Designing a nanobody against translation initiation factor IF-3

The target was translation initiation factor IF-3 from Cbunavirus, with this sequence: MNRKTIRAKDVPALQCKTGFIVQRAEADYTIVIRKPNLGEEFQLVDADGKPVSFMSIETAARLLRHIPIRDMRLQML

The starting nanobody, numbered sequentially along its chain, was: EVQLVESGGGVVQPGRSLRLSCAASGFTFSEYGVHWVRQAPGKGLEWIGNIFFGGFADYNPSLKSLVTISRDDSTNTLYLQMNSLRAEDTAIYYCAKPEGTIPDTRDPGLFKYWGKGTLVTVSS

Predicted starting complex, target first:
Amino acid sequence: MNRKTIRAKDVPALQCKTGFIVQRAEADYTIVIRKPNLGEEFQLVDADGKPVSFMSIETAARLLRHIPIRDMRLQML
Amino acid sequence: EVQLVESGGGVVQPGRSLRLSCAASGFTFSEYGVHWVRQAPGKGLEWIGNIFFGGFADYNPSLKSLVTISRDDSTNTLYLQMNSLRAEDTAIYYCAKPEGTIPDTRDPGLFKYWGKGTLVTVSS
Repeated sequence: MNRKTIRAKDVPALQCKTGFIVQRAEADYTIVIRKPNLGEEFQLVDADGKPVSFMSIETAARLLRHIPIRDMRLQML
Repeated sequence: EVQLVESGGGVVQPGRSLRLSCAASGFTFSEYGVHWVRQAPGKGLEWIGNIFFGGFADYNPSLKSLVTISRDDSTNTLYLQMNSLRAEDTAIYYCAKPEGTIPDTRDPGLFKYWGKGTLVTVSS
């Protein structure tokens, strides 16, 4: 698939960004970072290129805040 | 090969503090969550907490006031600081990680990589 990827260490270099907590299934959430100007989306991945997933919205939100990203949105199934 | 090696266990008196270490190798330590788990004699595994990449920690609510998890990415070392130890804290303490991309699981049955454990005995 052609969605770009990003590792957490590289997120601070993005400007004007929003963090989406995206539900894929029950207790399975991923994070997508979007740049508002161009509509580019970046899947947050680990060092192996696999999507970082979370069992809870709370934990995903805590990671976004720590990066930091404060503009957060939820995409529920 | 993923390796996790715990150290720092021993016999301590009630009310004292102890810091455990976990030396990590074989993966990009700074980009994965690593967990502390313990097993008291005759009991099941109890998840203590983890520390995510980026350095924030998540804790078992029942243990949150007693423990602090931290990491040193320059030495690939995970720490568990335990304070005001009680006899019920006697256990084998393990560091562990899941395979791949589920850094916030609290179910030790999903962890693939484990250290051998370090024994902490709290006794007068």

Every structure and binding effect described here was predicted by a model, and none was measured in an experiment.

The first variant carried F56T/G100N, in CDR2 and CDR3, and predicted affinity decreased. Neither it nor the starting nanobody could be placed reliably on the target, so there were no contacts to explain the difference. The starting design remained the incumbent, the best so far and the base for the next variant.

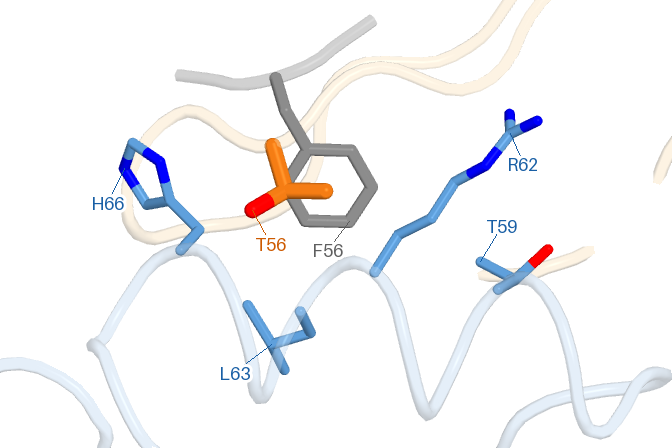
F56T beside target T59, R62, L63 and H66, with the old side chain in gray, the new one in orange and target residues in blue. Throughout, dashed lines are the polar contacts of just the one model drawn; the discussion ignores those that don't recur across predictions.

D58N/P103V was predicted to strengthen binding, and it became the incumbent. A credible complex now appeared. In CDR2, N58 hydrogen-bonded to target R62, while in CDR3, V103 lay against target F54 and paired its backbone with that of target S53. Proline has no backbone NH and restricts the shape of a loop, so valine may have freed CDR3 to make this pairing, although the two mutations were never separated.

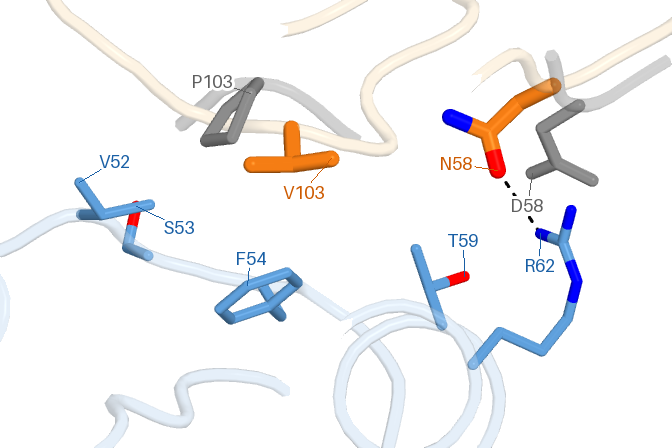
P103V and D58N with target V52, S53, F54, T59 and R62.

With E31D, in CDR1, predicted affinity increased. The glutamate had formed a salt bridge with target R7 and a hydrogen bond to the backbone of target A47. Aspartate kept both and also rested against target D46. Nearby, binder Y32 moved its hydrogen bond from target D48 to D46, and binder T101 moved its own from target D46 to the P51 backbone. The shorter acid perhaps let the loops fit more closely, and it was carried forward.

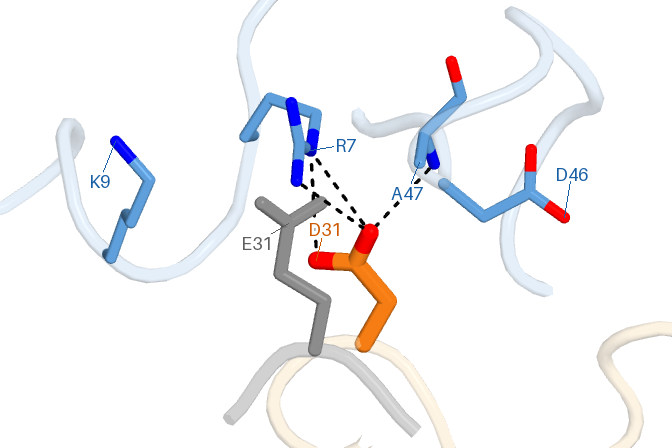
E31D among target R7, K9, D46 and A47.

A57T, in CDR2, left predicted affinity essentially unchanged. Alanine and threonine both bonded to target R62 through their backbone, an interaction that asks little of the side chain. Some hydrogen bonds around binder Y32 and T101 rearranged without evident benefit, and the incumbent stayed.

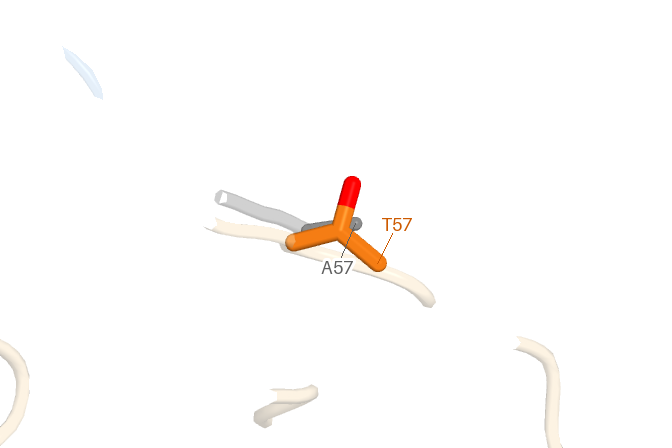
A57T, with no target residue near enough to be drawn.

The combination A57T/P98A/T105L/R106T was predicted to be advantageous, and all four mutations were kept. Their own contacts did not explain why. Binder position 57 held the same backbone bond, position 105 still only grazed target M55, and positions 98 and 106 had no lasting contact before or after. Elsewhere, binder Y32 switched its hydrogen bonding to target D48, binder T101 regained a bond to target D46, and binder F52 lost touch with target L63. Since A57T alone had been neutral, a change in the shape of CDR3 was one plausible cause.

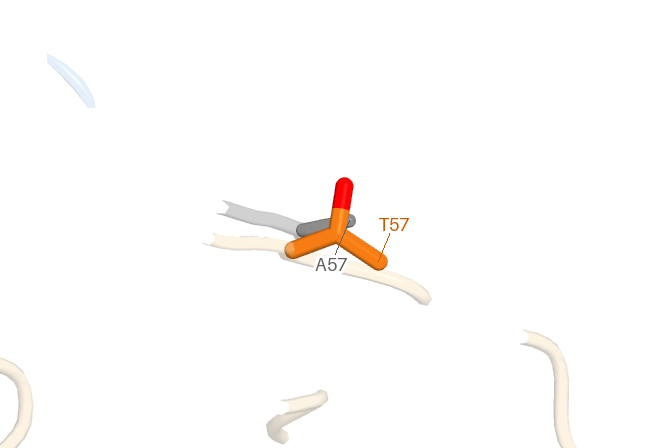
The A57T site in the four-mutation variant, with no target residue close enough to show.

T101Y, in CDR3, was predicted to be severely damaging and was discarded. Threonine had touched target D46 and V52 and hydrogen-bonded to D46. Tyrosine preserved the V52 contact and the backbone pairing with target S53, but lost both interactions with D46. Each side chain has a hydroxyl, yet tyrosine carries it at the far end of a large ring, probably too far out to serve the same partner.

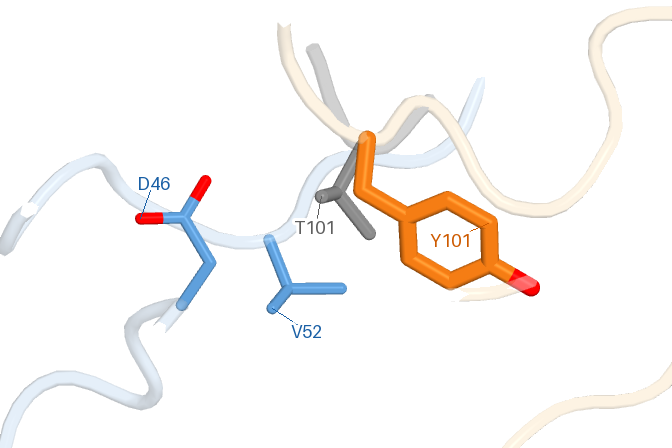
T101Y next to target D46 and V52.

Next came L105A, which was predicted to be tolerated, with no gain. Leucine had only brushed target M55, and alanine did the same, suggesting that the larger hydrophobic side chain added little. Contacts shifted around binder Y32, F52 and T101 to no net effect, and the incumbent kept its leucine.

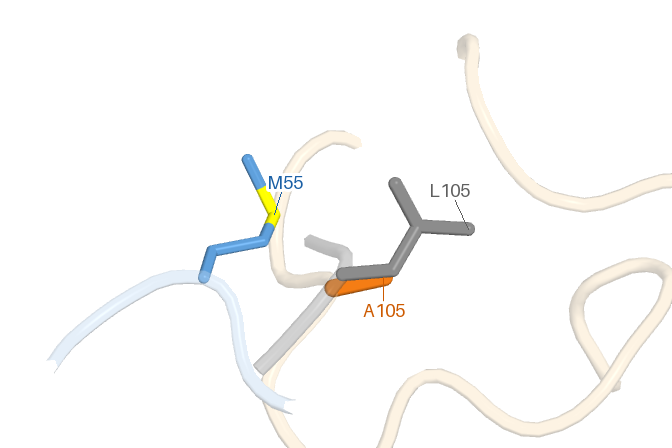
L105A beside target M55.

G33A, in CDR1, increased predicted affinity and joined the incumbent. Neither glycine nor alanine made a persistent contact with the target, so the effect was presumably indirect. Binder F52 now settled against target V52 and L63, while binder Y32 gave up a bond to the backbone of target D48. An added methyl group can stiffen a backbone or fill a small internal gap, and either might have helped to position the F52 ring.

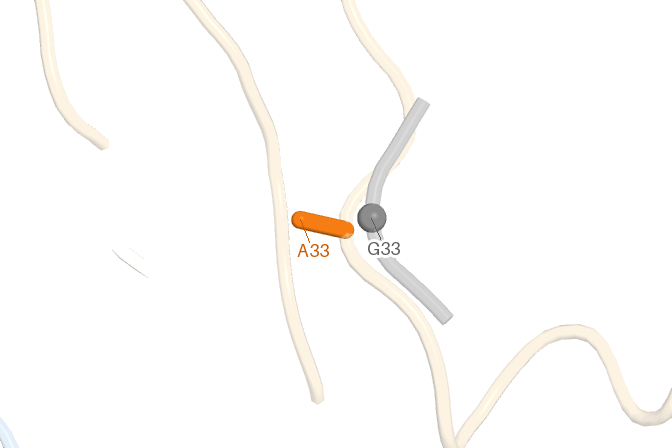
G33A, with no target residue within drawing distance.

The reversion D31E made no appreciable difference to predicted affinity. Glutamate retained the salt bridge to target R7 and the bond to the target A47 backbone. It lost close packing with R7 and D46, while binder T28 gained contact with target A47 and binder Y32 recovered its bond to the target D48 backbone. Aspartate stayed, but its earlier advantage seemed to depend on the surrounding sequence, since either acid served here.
* * *
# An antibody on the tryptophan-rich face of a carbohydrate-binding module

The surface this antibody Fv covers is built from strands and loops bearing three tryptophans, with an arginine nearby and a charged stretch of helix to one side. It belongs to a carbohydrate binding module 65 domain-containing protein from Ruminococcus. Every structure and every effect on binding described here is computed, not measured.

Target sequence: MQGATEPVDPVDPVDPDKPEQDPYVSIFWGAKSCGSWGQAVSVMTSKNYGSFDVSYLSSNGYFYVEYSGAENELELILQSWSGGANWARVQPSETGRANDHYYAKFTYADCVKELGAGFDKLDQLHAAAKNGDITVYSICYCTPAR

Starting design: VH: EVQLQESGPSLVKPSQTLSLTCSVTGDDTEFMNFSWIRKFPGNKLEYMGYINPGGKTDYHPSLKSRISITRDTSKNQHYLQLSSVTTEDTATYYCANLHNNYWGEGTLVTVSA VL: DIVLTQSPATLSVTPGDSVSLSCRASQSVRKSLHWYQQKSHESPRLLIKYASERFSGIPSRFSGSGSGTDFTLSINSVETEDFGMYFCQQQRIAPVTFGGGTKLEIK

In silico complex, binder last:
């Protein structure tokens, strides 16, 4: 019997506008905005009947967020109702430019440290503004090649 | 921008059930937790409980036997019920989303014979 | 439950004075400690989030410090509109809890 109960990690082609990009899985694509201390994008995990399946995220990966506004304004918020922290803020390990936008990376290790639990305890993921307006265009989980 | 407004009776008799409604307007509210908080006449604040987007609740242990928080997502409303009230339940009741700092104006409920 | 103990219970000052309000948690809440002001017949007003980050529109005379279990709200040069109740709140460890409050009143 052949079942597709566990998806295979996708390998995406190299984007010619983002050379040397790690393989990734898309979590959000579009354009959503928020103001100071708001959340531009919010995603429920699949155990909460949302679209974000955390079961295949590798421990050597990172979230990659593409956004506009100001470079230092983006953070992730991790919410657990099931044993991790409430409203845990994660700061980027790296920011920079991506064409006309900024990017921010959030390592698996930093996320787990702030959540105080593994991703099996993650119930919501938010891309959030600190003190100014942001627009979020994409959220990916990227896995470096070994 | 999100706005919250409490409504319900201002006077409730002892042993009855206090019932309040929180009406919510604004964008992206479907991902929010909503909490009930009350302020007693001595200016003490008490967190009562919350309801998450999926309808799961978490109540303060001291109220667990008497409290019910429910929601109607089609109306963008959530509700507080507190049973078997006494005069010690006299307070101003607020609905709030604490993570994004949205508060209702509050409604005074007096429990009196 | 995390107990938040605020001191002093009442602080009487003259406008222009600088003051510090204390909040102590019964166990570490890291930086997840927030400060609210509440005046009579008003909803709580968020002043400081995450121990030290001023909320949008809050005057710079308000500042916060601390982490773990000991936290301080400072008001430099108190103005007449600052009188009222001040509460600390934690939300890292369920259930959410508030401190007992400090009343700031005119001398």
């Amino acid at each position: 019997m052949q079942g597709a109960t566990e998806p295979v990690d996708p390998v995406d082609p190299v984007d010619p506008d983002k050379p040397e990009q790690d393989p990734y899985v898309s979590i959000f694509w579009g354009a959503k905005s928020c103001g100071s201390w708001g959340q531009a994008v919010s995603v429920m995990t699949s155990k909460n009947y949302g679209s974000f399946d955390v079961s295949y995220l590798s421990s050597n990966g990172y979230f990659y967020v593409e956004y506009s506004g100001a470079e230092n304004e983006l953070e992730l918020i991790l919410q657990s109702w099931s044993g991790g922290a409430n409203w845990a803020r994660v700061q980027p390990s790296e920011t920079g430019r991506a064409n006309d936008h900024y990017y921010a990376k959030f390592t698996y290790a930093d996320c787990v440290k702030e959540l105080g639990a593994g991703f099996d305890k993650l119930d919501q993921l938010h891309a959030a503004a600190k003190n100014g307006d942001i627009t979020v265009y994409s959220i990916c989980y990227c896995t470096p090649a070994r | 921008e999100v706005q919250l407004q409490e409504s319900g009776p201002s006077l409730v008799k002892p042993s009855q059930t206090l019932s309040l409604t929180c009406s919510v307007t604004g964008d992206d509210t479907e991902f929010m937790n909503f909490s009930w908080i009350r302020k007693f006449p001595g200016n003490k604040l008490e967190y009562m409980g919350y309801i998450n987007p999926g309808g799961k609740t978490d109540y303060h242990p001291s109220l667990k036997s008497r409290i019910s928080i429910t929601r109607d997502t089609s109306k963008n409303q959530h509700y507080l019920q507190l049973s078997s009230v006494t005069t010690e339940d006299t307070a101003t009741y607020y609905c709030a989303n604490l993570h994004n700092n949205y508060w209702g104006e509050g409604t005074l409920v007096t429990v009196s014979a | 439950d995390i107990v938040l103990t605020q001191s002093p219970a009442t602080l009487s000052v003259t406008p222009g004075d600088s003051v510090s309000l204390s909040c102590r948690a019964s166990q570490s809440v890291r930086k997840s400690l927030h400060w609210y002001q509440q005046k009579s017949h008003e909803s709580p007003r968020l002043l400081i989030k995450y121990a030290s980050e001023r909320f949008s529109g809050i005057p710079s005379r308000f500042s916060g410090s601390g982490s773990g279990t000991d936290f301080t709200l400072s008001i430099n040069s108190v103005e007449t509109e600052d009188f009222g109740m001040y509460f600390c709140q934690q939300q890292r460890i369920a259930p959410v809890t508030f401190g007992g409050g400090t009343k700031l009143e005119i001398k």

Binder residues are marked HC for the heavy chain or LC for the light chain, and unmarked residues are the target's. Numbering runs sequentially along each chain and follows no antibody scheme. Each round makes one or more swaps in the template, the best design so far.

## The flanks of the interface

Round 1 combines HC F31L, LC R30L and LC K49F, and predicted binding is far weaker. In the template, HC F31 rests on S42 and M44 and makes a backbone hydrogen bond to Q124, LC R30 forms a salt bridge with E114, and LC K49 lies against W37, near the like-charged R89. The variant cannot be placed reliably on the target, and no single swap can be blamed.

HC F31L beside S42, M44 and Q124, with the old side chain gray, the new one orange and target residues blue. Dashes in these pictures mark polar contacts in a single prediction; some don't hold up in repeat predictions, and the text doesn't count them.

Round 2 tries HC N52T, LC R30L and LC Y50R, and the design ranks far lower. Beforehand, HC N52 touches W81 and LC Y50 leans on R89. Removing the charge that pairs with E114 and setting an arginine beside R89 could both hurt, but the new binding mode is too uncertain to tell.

__Brief__:
Pull out every line of the entries that includes the word "mutations".

__Written reply__:
D58N/P103V was predicted to strengthen binding, and it became the incumbent. A credible complex now appeared. In CDR2, N58 hydrogen-bonded to target R62, while in CDR3, V103 lay against target F54 and paired its backbone with that of target S53. Proline has no backbone NH and restricts the shape of a loop, so valine may have freed CDR3 to make this pairing, although the two mutations were never separated.
The combination A57T/P98A/T105L/R106T was predicted to be advantageous, and all four mutations were kept. Their own contacts did not explain why. Binder position 57 held the same backbone bond, position 105 still only grazed target M55, and positions 98 and 106 had no lasting contact before or after. Elsewhere, binder Y32 switched its hydrogen bonding to target D48, binder T101 regained a bond to target D46, and binder F52 lost touch with target L63. Since A57T alone had been neutral, a change in the shape of CDR3 was one plausible cause.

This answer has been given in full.